On IS websites they learn what kind of shoes to wear, whether they will be able to buy toothbrushes, and how the new fighters can meet the old. Before anyone can join the «holy war» they receive the order to «Kik me»: They are supposed to contact the IS via Kik’s messenger service.

For a long time Saudi-Arabian terrorist leader Osama bin Laden (1957-2011) was considered the most effective Islamist propagandist. He orchestrated the attacks against the U.S.A. on September 11th, 2001. Billions watched live on TV when terrorists destroyed what was one of the most auspicious sights anywhere – the Manhattan skyline. It stands for freedom and plenty. There has hardly ever been an image that instilled more fear and terror in the world than that damaged cityscape.

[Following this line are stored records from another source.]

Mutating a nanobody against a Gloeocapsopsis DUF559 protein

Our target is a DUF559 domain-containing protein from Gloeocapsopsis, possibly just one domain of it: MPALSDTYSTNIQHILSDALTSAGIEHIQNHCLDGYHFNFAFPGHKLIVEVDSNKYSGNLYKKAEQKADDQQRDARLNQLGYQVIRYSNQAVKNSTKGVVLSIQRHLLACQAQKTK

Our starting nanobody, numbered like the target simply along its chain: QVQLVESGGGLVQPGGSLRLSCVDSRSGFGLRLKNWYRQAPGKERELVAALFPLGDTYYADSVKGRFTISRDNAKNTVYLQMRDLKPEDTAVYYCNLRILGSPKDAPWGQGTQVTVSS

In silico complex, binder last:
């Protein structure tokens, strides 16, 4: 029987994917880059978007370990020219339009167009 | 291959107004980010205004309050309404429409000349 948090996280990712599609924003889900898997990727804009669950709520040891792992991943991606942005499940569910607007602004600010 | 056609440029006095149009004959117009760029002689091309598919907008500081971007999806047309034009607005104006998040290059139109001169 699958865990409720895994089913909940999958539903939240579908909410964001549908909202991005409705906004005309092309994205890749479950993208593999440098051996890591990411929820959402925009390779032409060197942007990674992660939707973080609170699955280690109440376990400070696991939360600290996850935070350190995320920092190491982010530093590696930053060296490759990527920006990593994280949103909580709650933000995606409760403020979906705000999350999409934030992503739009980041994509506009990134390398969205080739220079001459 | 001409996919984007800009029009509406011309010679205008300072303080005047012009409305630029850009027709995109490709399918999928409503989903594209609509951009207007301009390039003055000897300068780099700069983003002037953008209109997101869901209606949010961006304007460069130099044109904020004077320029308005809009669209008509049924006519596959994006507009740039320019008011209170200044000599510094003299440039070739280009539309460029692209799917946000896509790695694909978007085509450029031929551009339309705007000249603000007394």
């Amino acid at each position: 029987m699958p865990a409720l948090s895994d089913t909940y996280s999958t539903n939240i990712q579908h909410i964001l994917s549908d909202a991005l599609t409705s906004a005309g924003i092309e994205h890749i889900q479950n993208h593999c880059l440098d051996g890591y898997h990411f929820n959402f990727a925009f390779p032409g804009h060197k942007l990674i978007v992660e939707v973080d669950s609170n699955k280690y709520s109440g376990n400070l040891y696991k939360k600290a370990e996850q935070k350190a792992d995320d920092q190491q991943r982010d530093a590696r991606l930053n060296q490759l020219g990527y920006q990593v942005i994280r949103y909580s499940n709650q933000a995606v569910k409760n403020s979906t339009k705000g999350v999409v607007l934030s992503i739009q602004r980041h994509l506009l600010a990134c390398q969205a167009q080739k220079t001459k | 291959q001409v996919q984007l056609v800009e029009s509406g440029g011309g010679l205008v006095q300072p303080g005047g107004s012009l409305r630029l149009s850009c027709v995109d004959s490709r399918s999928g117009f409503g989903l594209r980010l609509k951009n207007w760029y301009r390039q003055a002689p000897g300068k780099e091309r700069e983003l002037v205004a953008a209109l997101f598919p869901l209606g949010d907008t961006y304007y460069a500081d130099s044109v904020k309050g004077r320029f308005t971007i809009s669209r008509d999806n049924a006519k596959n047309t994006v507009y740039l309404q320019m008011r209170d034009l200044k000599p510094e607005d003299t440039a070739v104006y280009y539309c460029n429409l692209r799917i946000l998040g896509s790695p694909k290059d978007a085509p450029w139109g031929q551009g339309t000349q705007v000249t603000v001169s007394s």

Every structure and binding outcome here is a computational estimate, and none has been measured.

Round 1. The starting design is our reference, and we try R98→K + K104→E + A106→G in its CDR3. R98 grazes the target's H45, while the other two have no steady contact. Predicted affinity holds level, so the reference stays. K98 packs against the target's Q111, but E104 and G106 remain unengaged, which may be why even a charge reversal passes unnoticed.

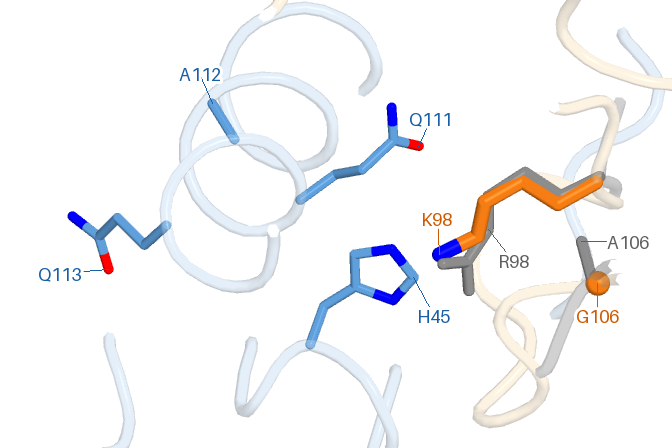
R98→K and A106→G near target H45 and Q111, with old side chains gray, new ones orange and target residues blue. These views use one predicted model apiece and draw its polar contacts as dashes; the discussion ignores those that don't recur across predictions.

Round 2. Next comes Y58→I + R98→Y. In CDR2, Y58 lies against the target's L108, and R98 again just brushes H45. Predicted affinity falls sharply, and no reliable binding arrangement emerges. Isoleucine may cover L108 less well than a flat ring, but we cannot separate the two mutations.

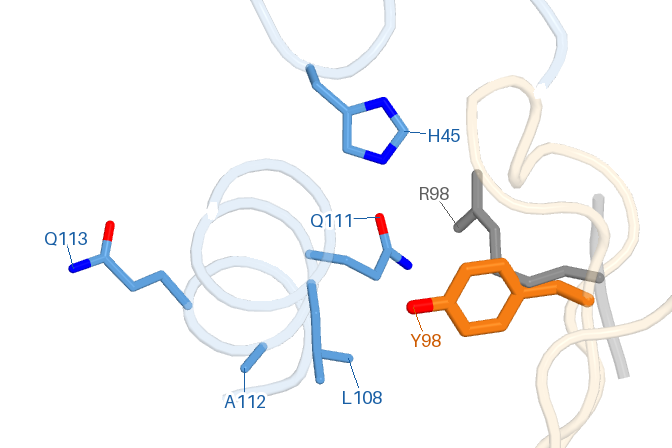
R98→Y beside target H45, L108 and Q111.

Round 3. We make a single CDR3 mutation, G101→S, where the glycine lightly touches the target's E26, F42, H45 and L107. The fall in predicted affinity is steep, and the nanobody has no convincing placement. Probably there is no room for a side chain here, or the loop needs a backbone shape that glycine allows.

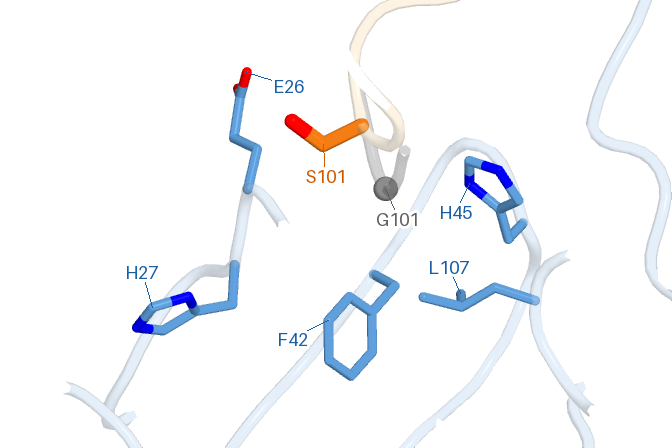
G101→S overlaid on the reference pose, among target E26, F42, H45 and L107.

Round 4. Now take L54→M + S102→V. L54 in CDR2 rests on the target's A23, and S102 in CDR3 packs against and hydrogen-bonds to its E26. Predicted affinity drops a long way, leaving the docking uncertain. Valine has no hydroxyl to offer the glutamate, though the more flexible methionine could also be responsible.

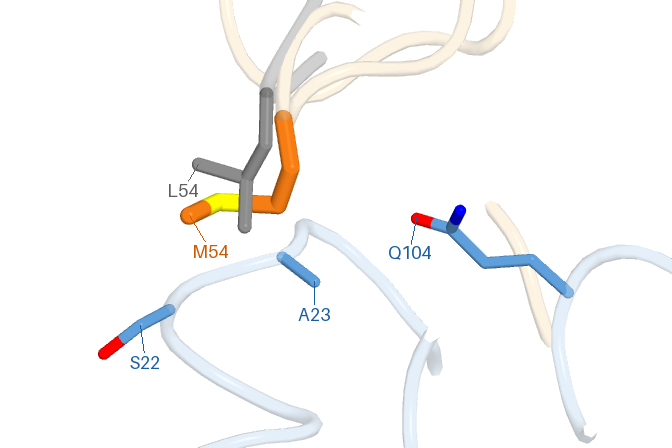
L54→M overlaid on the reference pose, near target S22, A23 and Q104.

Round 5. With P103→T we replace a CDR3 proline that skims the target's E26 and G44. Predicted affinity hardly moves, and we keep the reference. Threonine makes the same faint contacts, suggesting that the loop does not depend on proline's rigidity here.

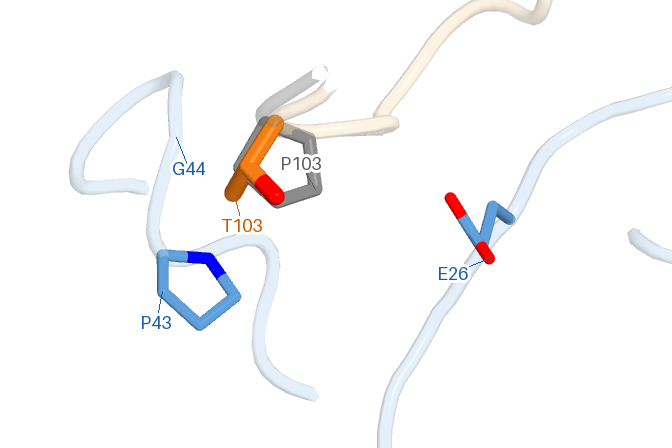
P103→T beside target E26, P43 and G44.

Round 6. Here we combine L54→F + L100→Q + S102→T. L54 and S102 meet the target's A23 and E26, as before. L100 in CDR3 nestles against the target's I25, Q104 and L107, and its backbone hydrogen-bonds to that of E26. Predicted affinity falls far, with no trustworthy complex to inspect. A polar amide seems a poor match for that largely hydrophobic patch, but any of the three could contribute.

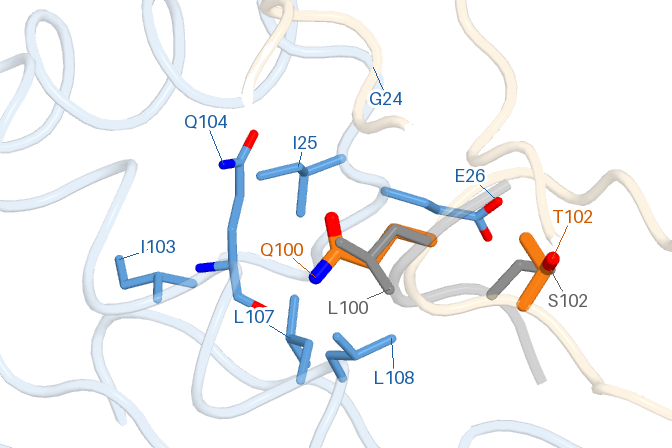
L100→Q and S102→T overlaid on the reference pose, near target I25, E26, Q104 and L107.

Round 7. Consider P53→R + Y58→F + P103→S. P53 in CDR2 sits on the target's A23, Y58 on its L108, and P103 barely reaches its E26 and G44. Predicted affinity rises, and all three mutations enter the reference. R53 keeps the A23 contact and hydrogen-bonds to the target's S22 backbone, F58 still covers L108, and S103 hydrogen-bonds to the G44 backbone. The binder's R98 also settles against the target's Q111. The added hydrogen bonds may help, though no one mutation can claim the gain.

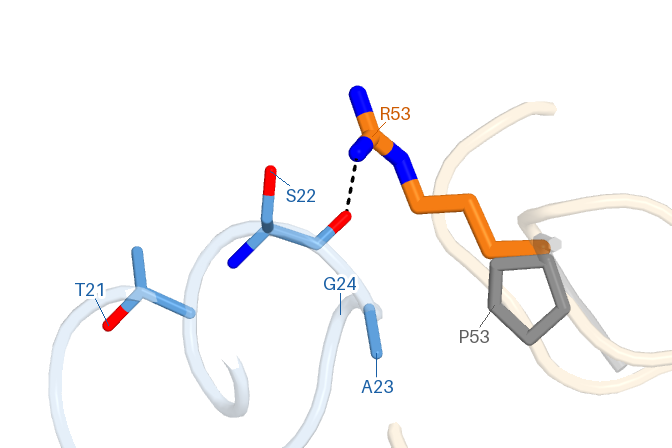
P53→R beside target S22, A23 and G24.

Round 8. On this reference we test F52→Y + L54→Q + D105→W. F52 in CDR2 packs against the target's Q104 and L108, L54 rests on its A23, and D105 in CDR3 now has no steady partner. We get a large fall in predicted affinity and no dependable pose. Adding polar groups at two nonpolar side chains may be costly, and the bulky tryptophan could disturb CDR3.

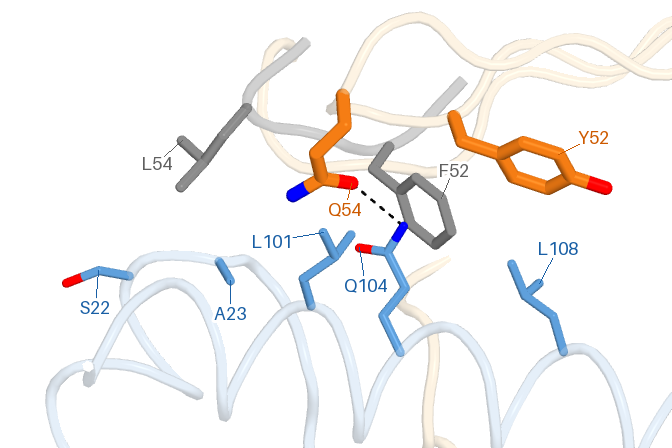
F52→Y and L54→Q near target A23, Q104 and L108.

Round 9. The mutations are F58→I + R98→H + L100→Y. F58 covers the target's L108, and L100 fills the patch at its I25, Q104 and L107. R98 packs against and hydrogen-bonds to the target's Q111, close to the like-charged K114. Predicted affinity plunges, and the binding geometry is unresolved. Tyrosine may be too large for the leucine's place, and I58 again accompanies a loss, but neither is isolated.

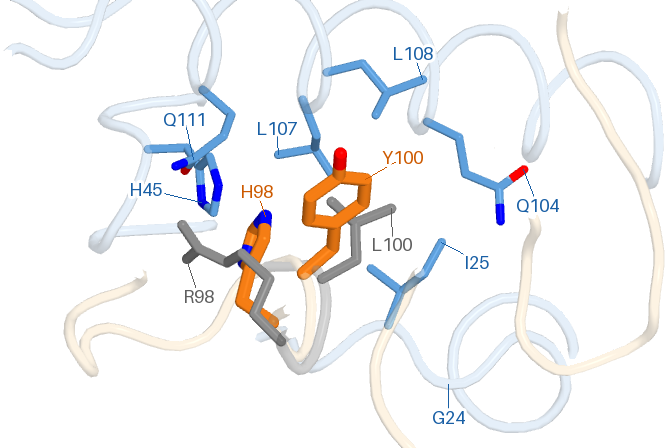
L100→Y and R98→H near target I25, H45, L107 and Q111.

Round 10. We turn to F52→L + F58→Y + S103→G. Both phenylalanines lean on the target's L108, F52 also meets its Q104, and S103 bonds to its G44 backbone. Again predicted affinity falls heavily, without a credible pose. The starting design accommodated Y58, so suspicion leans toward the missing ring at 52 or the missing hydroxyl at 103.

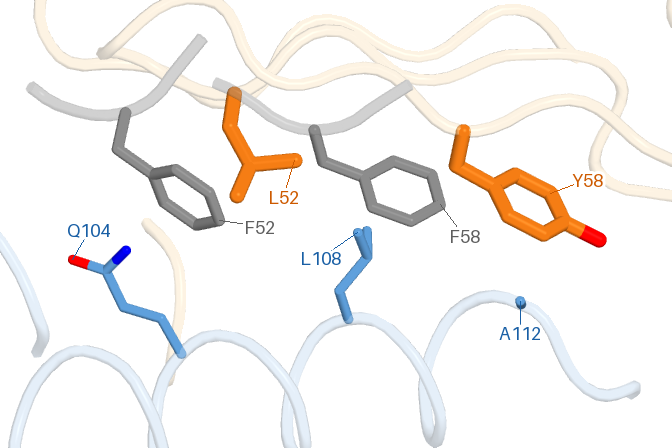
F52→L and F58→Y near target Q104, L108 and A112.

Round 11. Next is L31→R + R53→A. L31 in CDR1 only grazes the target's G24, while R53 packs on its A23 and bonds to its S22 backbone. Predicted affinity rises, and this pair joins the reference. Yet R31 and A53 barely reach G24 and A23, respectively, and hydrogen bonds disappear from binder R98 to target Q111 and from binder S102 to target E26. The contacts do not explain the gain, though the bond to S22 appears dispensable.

As if that weren’t enough, Bin Laden announced more terror via video messages. However, they seem static and stale today, their circulation old-fashioned and slow. For years, Bin Laden sat in a cave somewhere in the Hindu Kush, squatting on the floor, looking into the camera, reading out monologs. Esthetics? He didn’t care. To him it was enough to have a gun in the picture. Most of the time he was wearing a brownish robe, sitting in front of a brownish background; at first his beard was brownish, too, then it turned grey.

Smugglers would carry the videos across the mountains to the TV stations, usually Al-Jazeera in Qatar. From there the videos went around the world.
That’s old hat now. The jihadists bank on the esthetics of Hollywood films and video games. Nobody smuggles video cassettes anymore. As soon as a piece is edited and the soundtrack is added, the IS propagandists post it on the Internet. Battle reports are published on sites like JustPaste, sound bites on SoundCloud. They use Instagram for photographs.

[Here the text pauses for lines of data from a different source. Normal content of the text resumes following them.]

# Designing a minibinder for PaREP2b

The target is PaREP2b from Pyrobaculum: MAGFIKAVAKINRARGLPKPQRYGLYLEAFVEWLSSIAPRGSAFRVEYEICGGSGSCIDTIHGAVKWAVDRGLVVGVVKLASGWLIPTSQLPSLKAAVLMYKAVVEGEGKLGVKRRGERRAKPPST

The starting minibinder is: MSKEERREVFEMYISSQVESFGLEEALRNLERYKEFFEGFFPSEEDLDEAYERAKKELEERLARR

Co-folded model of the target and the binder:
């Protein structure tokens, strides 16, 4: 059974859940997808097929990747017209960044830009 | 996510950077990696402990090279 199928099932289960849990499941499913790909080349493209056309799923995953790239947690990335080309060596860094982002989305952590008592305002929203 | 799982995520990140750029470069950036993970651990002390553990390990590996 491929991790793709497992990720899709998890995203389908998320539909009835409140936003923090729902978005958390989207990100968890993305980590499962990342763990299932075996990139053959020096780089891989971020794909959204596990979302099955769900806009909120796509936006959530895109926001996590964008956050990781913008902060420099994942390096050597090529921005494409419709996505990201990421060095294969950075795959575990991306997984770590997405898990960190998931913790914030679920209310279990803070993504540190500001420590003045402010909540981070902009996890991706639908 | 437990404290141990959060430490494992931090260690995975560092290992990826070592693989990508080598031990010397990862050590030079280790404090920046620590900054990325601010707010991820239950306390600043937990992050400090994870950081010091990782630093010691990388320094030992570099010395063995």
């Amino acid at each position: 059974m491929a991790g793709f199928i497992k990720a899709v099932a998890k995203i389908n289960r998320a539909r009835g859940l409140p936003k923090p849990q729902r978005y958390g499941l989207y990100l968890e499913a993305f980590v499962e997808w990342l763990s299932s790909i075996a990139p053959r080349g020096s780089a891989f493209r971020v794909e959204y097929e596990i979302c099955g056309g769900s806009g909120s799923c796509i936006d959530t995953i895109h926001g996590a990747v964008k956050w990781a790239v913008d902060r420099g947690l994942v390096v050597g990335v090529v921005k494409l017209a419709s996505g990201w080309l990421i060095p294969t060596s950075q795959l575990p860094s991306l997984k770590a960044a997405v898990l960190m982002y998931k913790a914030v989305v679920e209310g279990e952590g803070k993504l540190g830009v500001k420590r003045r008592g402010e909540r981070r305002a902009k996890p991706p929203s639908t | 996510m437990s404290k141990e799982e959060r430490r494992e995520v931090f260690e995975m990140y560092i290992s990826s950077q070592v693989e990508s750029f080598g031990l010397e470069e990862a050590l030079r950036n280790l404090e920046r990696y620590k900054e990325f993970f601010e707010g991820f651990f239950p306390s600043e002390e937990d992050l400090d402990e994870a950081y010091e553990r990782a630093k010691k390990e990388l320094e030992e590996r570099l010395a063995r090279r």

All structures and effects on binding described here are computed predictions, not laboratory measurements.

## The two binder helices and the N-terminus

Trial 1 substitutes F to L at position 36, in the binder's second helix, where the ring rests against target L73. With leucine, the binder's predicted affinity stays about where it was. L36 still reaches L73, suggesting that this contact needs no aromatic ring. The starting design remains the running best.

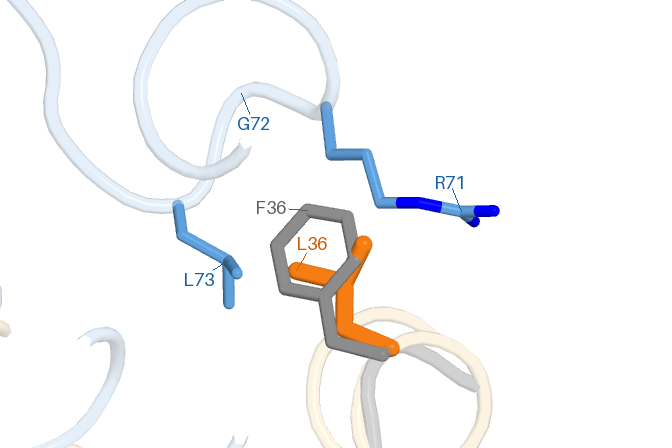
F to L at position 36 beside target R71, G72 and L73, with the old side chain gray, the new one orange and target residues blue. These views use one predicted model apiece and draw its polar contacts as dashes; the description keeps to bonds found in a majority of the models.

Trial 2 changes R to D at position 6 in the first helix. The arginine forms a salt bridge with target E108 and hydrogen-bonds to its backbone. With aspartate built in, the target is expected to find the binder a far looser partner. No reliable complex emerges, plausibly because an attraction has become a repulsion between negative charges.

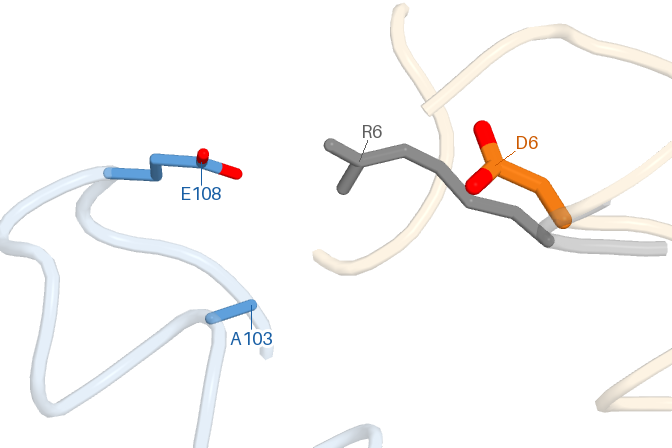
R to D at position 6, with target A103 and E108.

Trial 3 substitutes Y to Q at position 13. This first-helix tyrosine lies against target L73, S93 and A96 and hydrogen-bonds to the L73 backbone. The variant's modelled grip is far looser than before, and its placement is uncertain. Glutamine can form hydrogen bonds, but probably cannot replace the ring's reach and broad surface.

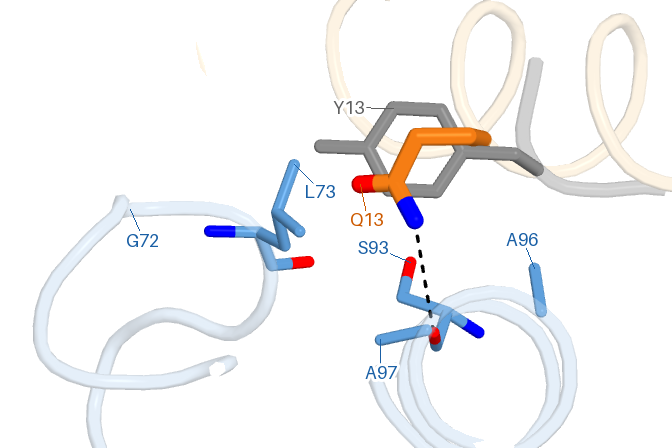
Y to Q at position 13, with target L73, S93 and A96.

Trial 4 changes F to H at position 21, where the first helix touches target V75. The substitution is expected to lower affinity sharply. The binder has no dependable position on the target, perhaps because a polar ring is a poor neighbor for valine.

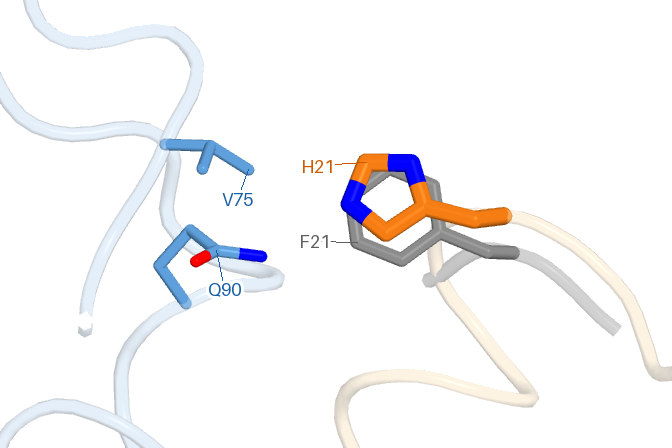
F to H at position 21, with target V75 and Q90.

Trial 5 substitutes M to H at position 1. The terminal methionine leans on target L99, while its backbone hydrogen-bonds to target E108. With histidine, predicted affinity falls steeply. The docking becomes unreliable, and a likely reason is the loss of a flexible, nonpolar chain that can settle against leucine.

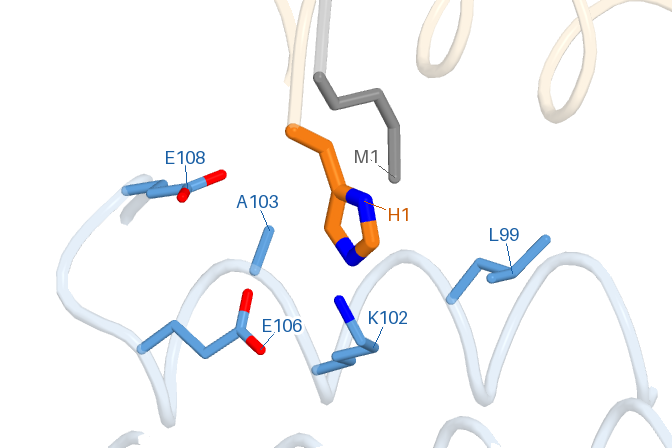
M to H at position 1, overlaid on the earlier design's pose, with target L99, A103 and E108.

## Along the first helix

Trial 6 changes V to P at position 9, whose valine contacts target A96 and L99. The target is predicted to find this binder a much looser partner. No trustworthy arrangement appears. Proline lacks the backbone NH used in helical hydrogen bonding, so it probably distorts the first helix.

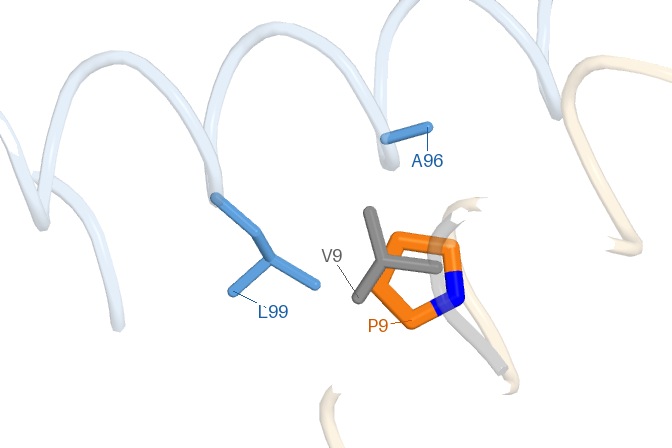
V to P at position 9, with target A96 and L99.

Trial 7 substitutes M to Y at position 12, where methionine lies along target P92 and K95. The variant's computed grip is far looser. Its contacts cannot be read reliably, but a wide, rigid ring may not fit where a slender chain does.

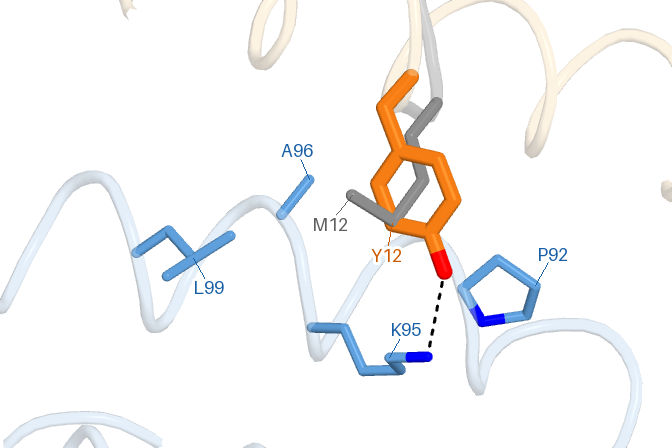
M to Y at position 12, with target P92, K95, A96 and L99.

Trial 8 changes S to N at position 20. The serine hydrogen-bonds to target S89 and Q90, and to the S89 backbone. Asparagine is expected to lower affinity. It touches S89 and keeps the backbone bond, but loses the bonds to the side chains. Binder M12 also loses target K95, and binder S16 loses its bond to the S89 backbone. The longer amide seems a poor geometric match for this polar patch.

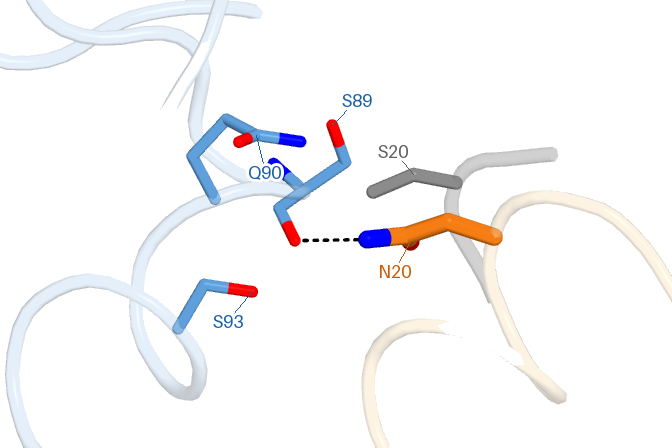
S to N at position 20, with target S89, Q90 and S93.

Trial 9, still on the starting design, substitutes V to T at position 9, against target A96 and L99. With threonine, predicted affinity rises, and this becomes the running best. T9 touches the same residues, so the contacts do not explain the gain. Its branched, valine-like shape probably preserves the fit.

Bin Laden spurred Islamists on to commit attacks in the West. The IS does not. Appeals to destroy the Western world are almost entirely absent. Their propaganda is focusing on the «near enemy» (SIC!), says Fawaz E. Gerges of the London School of Economics, on Islamic leaders like Syria’s president Bashar al-Assad, not on the «far enemy» like the USA.

In mid-November the IS spread a video showing the beheading of American aid worker Peter Kassig (1988 – 2014. This film was different, less esthetic, a rush job, shot by a single camera, sloppily edited. Experts maintain that the signs point to a weakening of the IS after months of attacks by the Americans. Even the best propaganda is no protection against bombs.